→ **TASK GOAL**:
What lines below mention the word "domain"? Copy each one.

→ **DATA SHOWN**:
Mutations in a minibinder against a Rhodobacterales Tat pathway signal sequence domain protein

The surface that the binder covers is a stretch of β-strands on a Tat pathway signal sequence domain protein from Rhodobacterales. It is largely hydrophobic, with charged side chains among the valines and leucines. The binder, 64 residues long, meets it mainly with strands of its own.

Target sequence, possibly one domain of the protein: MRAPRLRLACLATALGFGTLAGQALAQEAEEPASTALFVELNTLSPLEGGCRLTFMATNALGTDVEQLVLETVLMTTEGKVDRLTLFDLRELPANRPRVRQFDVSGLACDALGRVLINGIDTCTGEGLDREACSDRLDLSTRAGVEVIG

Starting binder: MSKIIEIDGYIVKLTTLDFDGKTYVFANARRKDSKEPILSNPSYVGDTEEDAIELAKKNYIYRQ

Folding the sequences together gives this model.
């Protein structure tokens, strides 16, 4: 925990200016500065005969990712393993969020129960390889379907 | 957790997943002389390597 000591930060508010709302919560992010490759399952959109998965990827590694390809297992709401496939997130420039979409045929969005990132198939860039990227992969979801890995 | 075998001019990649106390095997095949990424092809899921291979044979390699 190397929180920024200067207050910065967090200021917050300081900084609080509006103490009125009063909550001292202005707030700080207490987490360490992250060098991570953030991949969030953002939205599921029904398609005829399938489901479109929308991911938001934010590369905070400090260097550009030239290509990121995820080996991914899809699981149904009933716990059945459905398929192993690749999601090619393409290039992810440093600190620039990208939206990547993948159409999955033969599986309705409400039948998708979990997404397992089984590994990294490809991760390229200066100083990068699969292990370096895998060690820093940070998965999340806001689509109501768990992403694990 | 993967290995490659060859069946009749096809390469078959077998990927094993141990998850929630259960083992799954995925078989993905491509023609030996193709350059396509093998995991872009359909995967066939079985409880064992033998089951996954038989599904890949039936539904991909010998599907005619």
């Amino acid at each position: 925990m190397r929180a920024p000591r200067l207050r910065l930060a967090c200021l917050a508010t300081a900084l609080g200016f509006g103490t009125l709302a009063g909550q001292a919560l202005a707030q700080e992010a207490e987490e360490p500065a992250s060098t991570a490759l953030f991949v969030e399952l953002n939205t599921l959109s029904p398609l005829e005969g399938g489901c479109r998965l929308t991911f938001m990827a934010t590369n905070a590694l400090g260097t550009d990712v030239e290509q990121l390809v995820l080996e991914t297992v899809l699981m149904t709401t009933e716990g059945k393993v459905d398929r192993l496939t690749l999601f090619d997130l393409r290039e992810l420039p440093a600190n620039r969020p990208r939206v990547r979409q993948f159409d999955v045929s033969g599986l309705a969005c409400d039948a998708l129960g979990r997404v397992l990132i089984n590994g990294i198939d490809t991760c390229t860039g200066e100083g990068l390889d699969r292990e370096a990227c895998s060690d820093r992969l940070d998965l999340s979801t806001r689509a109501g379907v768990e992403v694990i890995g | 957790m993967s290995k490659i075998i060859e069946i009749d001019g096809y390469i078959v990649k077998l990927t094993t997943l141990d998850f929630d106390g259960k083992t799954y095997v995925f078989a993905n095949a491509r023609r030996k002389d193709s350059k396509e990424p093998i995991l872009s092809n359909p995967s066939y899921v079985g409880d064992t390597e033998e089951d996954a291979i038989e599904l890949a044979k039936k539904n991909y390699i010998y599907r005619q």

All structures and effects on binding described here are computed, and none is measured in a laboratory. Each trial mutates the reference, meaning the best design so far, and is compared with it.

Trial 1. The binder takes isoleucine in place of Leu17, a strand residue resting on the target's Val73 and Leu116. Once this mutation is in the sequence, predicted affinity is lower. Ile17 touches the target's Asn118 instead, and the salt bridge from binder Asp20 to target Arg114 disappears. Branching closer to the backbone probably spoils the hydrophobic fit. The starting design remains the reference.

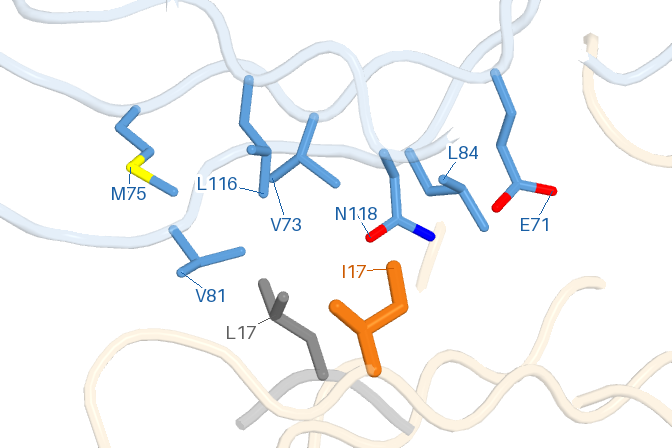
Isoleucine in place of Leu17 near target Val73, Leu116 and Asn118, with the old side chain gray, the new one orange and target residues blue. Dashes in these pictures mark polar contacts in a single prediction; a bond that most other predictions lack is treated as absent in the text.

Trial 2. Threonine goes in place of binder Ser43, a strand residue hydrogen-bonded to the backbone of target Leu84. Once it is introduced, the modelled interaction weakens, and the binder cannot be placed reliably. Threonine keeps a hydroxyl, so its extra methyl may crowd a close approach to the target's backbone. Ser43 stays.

→ **SOLUTION TO THE EXERCISE**:
Mutations in a minibinder against a Rhodobacterales Tat pathway signal sequence domain protein
The surface that the binder covers is a stretch of β-strands on a Tat pathway signal sequence domain protein from Rhodobacterales. It is largely hydrophobic, with charged side chains among the valines and leucines. The binder, 64 residues long, meets it mainly with strands of its own.
Target sequence, possibly one domain of the protein: MRAPRLRLACLATALGFGTLAGQALAQEAEEPASTALFVELNTLSPLEGGCRLTFMATNALGTDVEQLVLETVLMTTEGKVDRLTLFDLRELPANRPRVRQFDVSGLACDALGRVLINGIDTCTGEGLDREACSDRLDLSTRAGVEVIG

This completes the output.